Rustriningsih menjadi agak kontroversial ketika ia mulai "berulah", dengan mengambil peran menjadi salah satu deklarator organisasi masyarakat (ormas) Nasional Demokrat bersama Surya Paloh, tahun 2012, tetapi ketika ormas tersebut bermetamorfosa menjadi sebuah partai, dia memilih tetap berada di partai yang membesarkannya, PDI Perjuangan.
Dalam hal ini, ideologi hatinya adalah PDI Perjaunagn.
Kembali ia menghadapi masalah nyata, ketika ia masuk dalam daftar bursa calon gubernur Jawa Tengah, tahun 2013, meski akhirnya PDI Perjuangan menetapkan Ganjar Pranowo sebagai calon.
Dalam hal ini, Ibu Rustriningsih "kalah telak" oleh keputusan PDI P yang akhirnya Pak Ganjar menang sebagai Gubernur Jateng. Hingga akhirnya, dengan nada kecewa ia "mbalelo" dan pada Pemilihan Presiden/Wakil Presiden tahun 2014 Rustriningsih menyatakan mendukung pencalonan Prabowo Subianto- Hatta Rajasa sebagai presiden, bukan Jokowi yang diusung PDIP .
Tapi, setelah itu, dia justru diberhentikan dari partainya, partai yang ia cintai sepenuh hati dengan sejarah kecintaan ideologi marhaenisme PNI Soekarno.

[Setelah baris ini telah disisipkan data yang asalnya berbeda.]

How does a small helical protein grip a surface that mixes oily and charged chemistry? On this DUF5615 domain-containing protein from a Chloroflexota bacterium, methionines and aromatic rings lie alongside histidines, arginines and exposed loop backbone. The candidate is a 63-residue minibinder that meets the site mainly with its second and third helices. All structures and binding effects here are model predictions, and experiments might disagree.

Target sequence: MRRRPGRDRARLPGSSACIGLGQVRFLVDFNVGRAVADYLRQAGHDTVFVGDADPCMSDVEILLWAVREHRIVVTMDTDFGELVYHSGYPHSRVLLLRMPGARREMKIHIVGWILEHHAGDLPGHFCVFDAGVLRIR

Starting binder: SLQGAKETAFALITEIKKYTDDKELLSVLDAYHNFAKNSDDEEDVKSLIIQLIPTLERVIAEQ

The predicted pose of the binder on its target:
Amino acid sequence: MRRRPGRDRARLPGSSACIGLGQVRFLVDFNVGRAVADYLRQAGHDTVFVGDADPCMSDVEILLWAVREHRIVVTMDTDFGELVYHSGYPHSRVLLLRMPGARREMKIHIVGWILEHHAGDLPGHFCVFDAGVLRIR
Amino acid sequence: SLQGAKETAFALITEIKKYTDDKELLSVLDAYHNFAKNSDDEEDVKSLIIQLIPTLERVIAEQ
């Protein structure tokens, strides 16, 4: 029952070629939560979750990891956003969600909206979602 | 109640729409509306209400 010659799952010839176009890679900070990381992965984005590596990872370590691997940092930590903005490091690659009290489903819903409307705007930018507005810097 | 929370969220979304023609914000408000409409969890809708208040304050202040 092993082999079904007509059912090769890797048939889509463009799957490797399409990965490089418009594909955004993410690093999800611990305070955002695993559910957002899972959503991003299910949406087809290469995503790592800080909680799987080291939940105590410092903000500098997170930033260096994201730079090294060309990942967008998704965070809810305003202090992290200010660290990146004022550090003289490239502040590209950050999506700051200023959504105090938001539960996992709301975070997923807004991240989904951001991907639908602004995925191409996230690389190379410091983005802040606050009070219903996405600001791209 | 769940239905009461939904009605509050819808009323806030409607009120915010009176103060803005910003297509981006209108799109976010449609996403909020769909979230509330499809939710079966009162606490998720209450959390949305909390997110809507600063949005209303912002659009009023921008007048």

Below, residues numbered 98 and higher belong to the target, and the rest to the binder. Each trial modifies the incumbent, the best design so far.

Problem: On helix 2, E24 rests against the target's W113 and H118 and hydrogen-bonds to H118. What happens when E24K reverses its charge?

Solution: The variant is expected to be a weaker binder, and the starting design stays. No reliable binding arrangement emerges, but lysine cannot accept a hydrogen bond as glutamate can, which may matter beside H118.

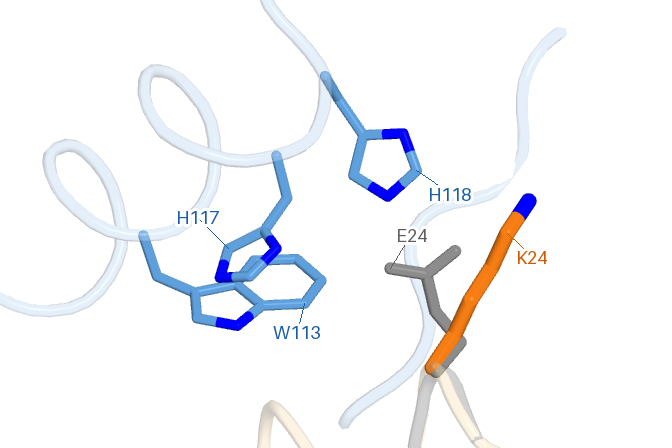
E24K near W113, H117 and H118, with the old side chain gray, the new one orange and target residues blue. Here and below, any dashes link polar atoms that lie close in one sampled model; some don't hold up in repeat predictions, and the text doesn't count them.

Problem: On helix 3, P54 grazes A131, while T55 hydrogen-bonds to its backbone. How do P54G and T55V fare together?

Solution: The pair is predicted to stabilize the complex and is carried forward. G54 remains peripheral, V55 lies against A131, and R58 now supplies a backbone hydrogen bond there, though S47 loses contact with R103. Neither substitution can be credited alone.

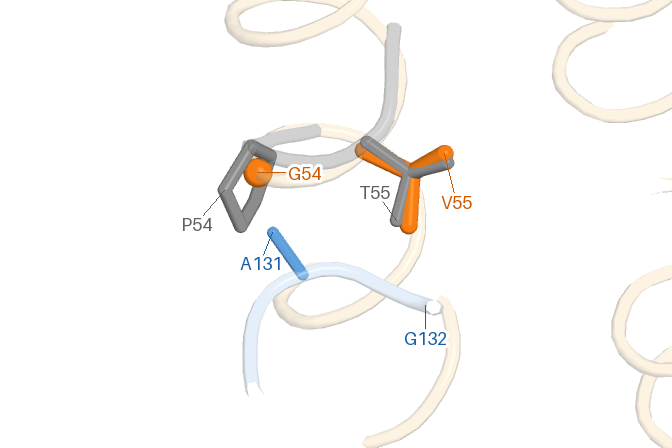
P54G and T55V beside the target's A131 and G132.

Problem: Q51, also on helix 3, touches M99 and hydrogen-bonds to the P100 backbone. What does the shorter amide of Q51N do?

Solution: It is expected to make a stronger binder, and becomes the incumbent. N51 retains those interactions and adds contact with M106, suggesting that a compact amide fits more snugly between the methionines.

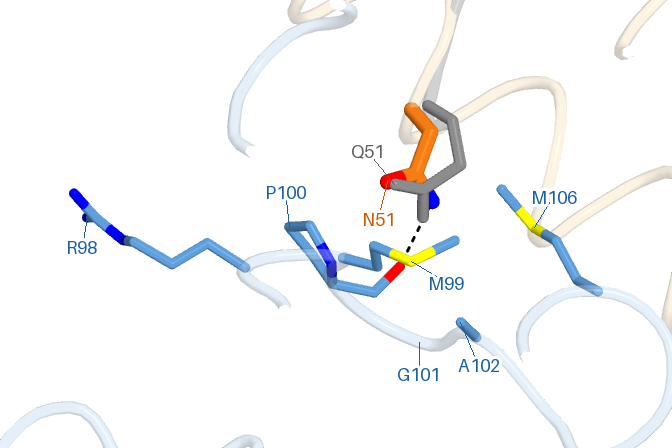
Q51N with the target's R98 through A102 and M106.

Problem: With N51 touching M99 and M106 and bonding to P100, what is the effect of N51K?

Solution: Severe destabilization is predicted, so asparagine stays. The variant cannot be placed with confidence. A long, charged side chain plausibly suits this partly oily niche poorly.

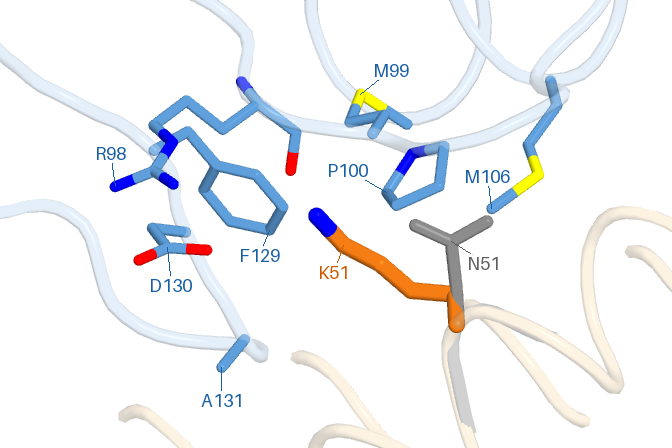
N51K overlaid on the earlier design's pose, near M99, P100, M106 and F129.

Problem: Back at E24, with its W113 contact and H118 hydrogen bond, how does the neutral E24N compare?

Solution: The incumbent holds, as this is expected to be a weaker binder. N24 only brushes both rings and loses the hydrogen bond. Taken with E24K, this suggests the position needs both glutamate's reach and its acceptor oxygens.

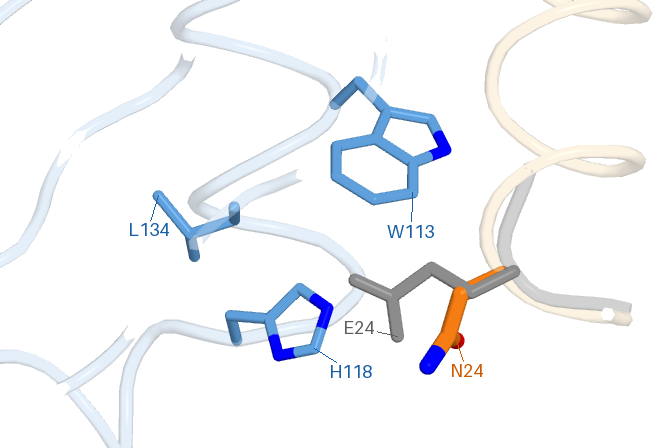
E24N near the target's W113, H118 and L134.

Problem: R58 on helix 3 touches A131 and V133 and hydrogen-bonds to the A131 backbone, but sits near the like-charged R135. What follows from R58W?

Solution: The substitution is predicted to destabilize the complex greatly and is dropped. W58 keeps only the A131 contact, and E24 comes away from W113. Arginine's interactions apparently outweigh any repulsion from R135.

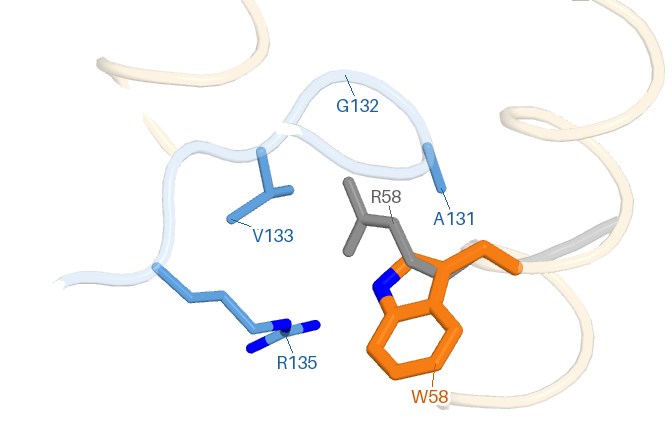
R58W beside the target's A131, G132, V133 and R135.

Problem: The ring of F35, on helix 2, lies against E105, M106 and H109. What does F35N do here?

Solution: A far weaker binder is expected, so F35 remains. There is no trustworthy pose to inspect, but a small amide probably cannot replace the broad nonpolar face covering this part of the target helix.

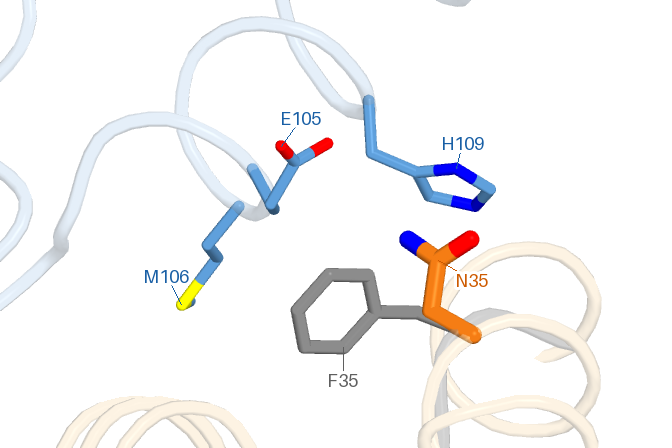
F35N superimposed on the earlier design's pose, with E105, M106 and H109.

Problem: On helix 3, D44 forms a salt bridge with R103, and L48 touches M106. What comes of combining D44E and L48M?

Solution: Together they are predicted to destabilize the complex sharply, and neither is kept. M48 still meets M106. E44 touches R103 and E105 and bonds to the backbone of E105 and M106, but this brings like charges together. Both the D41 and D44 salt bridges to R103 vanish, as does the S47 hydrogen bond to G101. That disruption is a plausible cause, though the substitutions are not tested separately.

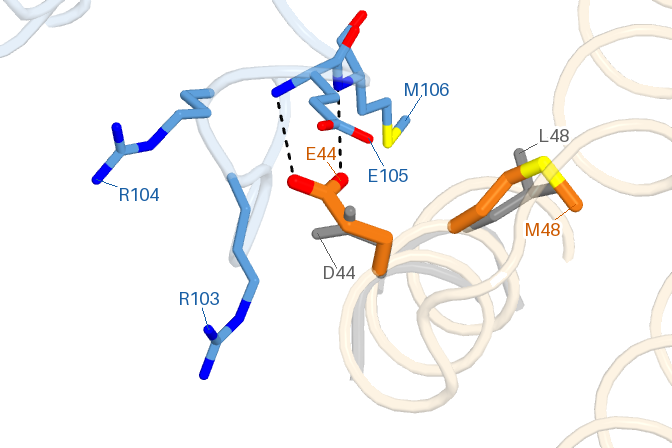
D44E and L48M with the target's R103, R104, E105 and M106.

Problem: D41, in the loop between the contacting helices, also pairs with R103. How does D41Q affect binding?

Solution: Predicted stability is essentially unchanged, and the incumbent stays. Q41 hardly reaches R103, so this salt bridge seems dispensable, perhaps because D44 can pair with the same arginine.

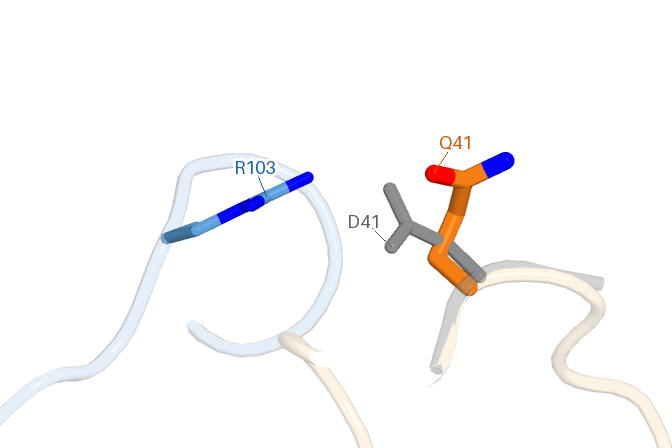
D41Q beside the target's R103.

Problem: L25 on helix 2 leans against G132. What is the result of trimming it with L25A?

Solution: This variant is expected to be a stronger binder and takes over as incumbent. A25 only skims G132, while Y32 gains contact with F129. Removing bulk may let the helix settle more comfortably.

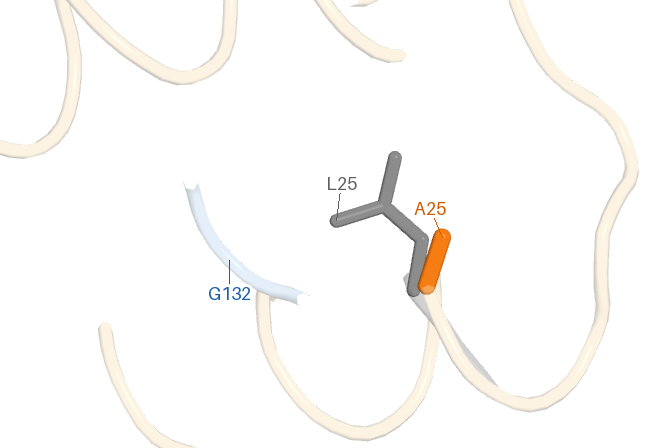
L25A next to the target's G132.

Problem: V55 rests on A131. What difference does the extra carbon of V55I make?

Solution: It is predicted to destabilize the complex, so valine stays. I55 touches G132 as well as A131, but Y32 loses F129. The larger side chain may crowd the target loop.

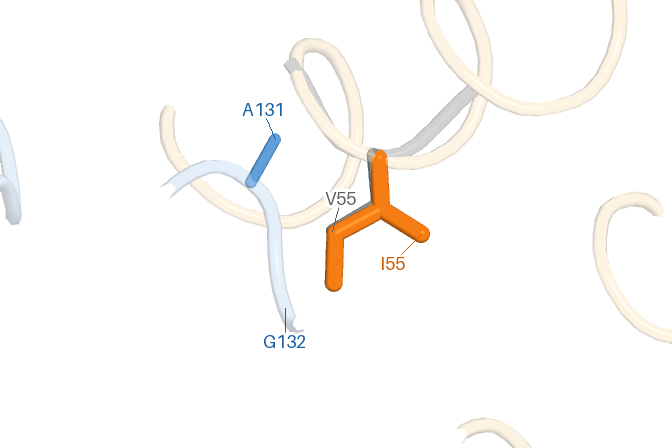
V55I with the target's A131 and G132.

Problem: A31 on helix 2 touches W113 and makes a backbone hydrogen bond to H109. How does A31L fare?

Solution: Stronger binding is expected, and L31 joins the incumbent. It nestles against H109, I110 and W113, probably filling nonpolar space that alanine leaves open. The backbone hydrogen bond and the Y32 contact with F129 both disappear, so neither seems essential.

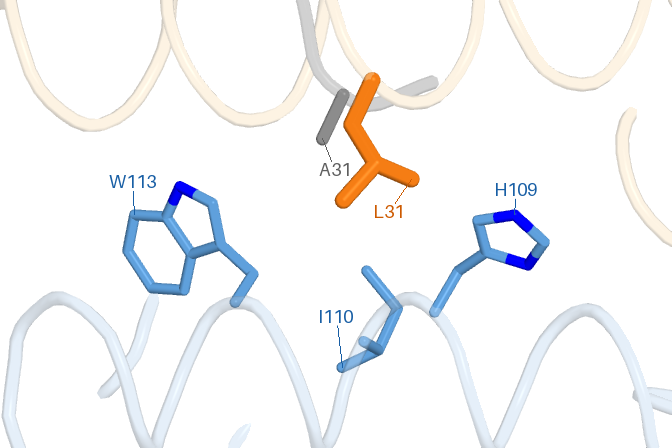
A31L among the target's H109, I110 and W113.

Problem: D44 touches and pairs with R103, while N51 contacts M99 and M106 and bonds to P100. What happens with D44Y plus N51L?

Maka jika Pak Ganjar akan "bernasib" sama dengan Ibu Rustriningsih, bersiaplah Pak Ganjar untuk kembali kepada rakyat. Hati akan terus menggema, meskipun kembali sebagai rakyat biasa.
Belajar kepada Bapak SBY
Politik itu berdarah darah jenderal, setidaknya darah kehormatan dan kewibawaan. Diawali dengan pencapresan SBY yang sebelumnya adalah anggota kabinet Megawati, Pak SBY percaya diri mengusung pencapresan dirinya melalui Partai Demokrat. Pak SBY pun dianggap "berseteru" dengan Ibu Megawati secara politik, karena dianggap "mbalelo".
Namun perjalanan hidup membawa pak SBY eksis sebagai presiden selama 2 periode, 10 tahun sebagai RI-1.
Hal yang biasa dalam politik, berseteru atau berbeda. Namun pasca jabatan 2 periode presiden SBY, maka di era Pak Jokowi adalah era PDIP yang mana memaksa Partai Demokrat AHY - putra SBY -, harus memainkan peran "pinggiran" karena tidak masuk dalam kabinet Pak Jokowi yang notabene PDI P.